The Caperton/Citizens United contradiction is more than just theoreticalin North Carolina. Supreme Court Justice Paul Newby embodies it, literally.

Most will remember the 2012 Paul Newby-Sam Ervin race. As Election Day approached, Newby trailed Ervin significantly in the polls. Although judicial races are technically nonpartisan, Newby is a Republican and Ervin is a Democrat. Given that redistricting litigation was pending and with a 4-3 split on the court, both parties showed intense interest in the race’s outcome.

A super PAC called the North Carolina Judicial Coalition and a counterpart named, without irony, Justice For All NC sprung into action. Much of the funding came from the Republican State Leadership Committee in Washington. Folksy ads involving bloodhounds and banjo pickers pervasively appeared. Reportedly, about $3 million in out of state money poured in to help Newby, with roughly $300,000 for Ervin. The tide turned swiftly. Newby got 52 percent of the vote.

In various stages of the 2012 and 2013 redistricting litigation, plaintiffs challenging the Republican-drawn districts twice sought to force Justice Newby’s recusal. They asserted that the Washington-based Republican group, supporting Newby’s candidacy to the tune of $1,165,000 during the election, was also heavily involved in the redistricting effort.
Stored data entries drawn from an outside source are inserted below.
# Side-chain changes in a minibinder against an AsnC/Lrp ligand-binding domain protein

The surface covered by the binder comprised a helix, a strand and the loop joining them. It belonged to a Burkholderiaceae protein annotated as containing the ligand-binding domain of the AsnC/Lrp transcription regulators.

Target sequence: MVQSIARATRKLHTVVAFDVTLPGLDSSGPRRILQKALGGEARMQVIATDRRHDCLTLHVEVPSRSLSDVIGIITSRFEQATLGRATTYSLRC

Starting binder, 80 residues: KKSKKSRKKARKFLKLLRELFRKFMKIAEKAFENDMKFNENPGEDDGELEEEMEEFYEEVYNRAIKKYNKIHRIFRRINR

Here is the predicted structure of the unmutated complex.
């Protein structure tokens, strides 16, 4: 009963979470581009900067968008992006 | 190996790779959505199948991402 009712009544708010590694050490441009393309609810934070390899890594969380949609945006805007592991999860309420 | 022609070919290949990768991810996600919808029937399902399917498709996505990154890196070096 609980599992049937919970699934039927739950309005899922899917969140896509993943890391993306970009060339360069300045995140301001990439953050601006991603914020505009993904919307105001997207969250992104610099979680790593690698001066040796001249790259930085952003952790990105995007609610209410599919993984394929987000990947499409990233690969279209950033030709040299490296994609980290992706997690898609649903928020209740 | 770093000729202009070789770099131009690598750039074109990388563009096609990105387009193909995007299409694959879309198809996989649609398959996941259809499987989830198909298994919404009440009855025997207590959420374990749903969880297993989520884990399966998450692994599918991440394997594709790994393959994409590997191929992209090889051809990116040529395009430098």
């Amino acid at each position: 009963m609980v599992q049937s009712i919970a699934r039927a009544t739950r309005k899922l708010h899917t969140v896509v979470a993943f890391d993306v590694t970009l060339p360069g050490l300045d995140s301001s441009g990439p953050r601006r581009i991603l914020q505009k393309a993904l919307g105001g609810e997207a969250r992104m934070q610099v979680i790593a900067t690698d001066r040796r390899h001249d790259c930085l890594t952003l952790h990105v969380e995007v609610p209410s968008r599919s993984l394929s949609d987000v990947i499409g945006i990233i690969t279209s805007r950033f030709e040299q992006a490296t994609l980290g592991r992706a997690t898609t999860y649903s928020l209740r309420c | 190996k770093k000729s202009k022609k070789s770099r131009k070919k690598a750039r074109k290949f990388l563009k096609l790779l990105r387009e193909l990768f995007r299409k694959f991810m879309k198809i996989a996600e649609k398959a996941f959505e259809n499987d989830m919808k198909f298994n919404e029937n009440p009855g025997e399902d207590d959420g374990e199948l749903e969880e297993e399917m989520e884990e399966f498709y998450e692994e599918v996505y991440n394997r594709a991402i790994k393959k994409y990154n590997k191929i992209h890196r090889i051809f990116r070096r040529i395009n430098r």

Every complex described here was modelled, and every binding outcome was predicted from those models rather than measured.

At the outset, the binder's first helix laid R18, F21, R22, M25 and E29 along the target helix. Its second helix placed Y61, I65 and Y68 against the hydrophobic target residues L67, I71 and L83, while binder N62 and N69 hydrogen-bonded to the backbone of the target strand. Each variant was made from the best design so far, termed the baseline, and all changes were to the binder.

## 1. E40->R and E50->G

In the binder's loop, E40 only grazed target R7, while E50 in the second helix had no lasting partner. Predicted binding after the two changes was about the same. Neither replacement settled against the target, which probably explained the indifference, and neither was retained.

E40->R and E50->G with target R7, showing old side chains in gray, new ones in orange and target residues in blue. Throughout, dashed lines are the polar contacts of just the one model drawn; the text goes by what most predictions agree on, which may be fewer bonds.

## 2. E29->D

Thus, “unless Newby recuses himself, he will rule on the validity of plans that were drawn, endorsed and embraced by the principal funder of a committee supporting his campaign for re-election.” Shades of Caperton.

 


 

Both Newby and the Republican-dominated N.C. Supreme Court denied the recusal requests without explanation. It’s what I think of as the Newby wink.

Is it really plausible to think Newby feels no “possible temptation to hold the balance” in favor of his generous Republican benefactors? Achieving, somehow, a state of perfect ingratitude? Ingratitude for his good fortune in re-securing the job that is likely the most important platform of his professional life and that he surely believes he’s ideally suited for. Must law be this purposefully blind?

Isn’t it more likely that Newby, or anyone in his position, feels that he couldn’t conceivably deny to his ample and outcome-determinative donors the thing they most singularly covet – Republican-leaning legislative and congressional districts? Can we even imagine the retribution Newby would face from his former friends if he were to cast a deciding vote for the Democrats? Do we think intense partisans invest this heavily in pursuit of a leveled electoral playing field? On what planet?

Four of the seven members of our high court will be elected, or re-elected, in November. Perhaps the partisan funders will not be as actively engaged this time around – the battle having been largely won. Perhaps some of our judicial candidates will more meaningfully distance their campaigns from those of the super PACs. But if we continue to accept cash register politics, we embrace the demoralizing deceptions that go with it. Will our new court have five members employing the Newby wink?